--- RECORDS PROVIDED Enclosed Below ---

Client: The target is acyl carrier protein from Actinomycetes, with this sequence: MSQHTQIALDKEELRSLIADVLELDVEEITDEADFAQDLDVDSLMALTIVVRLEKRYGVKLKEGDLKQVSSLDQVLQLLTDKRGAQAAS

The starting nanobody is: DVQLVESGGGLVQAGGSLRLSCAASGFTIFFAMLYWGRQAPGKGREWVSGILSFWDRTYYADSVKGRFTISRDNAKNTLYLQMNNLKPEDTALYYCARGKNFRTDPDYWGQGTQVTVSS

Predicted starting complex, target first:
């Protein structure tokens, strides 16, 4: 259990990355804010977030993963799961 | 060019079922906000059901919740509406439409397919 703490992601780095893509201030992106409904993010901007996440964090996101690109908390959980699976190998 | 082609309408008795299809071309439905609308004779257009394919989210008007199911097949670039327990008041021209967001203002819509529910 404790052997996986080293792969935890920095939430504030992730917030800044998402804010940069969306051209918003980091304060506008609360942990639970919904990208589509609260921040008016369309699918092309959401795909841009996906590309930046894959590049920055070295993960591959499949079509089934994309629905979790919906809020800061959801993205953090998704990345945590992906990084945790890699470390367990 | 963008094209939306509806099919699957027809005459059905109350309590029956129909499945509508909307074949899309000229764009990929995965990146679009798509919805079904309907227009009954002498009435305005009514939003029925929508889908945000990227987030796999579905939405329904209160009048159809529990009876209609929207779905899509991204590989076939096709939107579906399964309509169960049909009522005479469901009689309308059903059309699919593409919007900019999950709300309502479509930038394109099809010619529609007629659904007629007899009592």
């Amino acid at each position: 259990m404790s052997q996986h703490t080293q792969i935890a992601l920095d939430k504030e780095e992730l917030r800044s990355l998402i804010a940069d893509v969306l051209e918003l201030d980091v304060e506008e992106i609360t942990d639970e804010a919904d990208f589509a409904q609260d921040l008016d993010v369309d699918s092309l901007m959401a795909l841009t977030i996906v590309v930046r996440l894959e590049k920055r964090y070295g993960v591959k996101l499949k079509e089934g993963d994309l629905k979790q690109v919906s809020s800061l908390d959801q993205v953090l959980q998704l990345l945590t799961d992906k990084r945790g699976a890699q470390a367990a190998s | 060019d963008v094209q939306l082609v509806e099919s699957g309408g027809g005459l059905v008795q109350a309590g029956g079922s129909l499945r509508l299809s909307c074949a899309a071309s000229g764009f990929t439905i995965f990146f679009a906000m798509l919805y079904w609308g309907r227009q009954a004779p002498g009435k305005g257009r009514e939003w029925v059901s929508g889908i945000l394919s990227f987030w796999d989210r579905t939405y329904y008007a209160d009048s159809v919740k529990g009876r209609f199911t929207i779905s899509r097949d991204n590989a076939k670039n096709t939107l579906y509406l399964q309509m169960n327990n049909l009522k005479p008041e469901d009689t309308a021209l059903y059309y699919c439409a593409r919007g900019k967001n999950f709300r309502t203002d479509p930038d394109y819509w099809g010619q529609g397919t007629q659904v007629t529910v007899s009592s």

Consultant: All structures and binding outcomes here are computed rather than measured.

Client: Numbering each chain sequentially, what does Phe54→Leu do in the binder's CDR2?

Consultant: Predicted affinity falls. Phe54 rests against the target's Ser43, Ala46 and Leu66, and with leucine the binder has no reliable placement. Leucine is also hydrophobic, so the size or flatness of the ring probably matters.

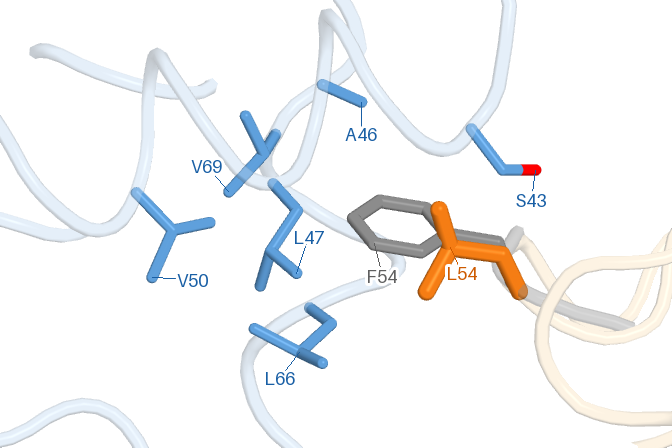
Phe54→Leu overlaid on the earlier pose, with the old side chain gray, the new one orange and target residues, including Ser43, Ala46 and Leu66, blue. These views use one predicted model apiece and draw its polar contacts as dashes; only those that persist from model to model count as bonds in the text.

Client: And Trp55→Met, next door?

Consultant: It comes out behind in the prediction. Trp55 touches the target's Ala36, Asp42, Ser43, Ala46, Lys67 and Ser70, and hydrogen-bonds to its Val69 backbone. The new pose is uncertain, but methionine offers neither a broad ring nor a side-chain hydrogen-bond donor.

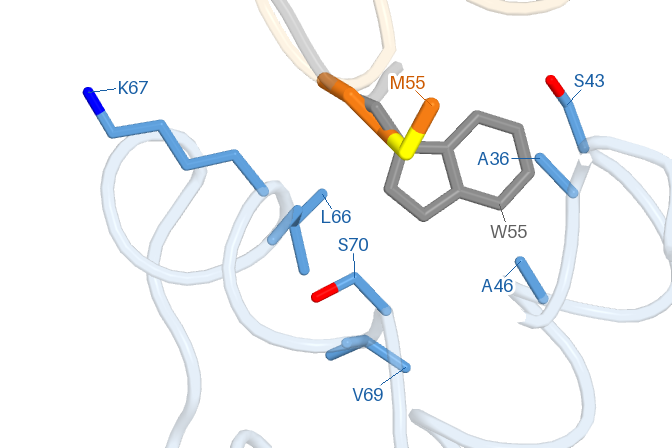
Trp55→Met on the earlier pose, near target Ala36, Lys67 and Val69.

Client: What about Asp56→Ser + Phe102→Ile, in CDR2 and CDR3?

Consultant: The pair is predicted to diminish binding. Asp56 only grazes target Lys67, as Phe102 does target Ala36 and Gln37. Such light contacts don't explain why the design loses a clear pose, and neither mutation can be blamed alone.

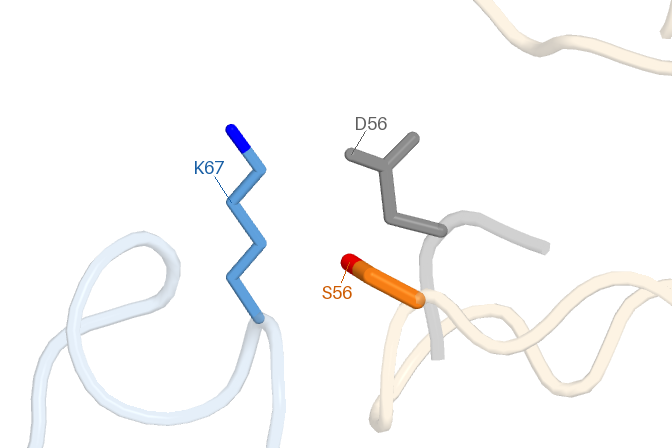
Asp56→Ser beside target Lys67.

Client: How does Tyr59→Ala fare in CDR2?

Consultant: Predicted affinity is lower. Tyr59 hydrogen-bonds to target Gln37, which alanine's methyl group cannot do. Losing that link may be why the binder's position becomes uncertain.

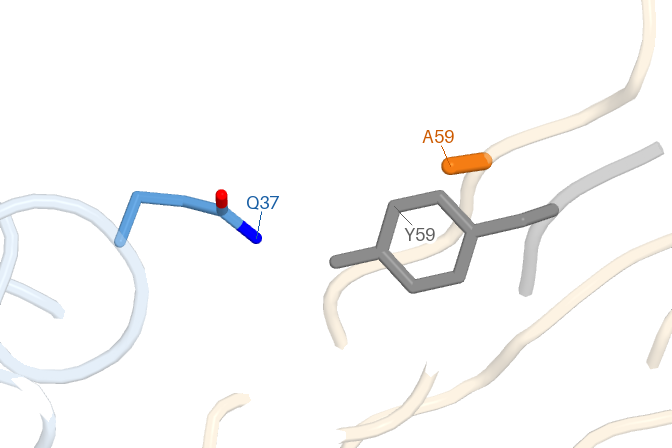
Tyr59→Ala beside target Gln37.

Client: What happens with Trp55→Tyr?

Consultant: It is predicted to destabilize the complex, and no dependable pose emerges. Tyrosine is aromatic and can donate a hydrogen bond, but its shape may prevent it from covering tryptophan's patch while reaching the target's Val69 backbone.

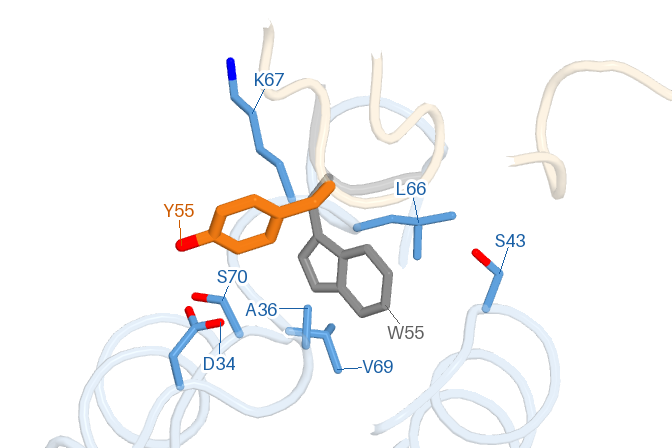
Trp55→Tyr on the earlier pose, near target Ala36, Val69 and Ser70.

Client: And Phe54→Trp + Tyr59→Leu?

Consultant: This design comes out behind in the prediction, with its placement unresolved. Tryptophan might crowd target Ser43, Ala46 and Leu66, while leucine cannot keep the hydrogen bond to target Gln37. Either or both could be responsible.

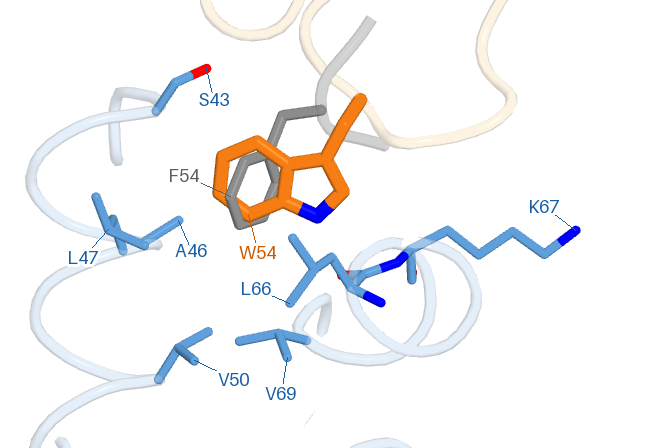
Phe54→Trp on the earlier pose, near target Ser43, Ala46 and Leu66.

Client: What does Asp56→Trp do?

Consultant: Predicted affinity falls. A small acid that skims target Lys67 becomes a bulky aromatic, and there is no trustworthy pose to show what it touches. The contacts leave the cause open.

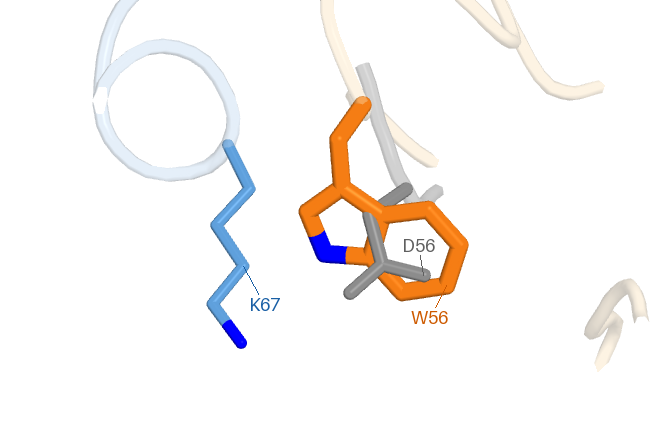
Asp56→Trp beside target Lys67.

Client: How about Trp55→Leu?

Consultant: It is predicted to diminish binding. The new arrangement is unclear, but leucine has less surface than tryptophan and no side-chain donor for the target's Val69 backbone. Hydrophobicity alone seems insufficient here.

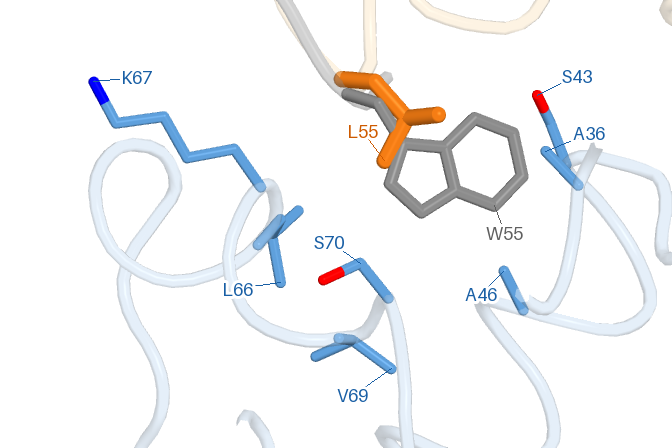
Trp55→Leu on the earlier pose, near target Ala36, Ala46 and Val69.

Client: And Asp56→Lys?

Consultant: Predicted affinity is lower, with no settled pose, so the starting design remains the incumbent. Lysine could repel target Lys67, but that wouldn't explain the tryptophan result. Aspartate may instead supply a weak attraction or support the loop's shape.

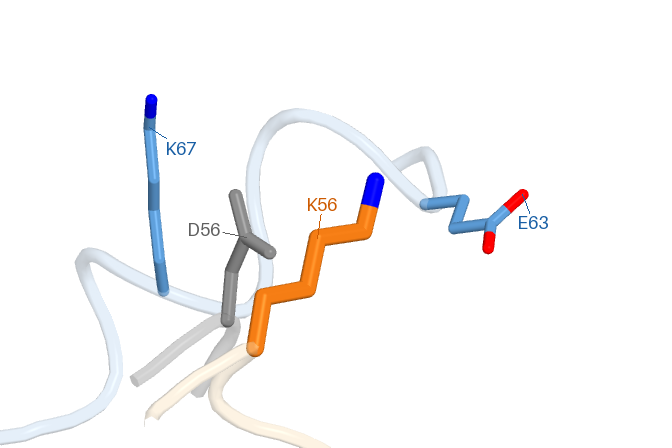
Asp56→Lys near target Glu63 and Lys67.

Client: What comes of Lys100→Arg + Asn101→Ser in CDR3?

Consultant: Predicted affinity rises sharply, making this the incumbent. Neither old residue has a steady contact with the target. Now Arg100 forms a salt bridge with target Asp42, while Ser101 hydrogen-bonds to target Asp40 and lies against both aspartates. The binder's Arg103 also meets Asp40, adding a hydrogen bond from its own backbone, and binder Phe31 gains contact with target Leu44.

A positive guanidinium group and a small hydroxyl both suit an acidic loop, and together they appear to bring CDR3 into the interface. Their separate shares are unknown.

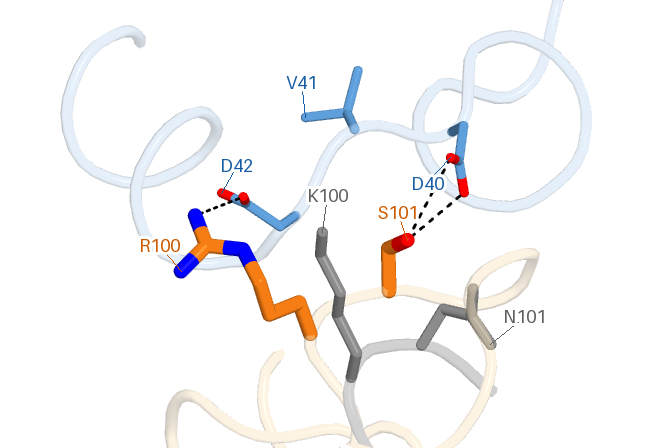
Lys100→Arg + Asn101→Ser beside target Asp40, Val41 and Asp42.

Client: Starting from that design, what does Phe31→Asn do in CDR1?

--- End of Enclosed RECORDS PROVIDED ---

Exact copy, pictures excluded: every line above from the one containing "Client: What happens with Trp55→Tyr?" to the one containing "Client: And Phe54→Trp + Tyr59→Leu?", inclusive, and nothing more.

# RESPONSE TO THE TASK
Client: What happens with Trp55→Tyr?

Consultant: It is predicted to destabilize the complex, and no dependable pose emerges. Tyrosine is aromatic and can donate a hydrogen bond, but its shape may prevent it from covering tryptophan's patch while reaching the target's Val69 backbone.

Trp55→Tyr on the earlier pose, near target Ala36, Val69 and Ser70.

Client: And Phe54→Trp + Tyr59→Leu?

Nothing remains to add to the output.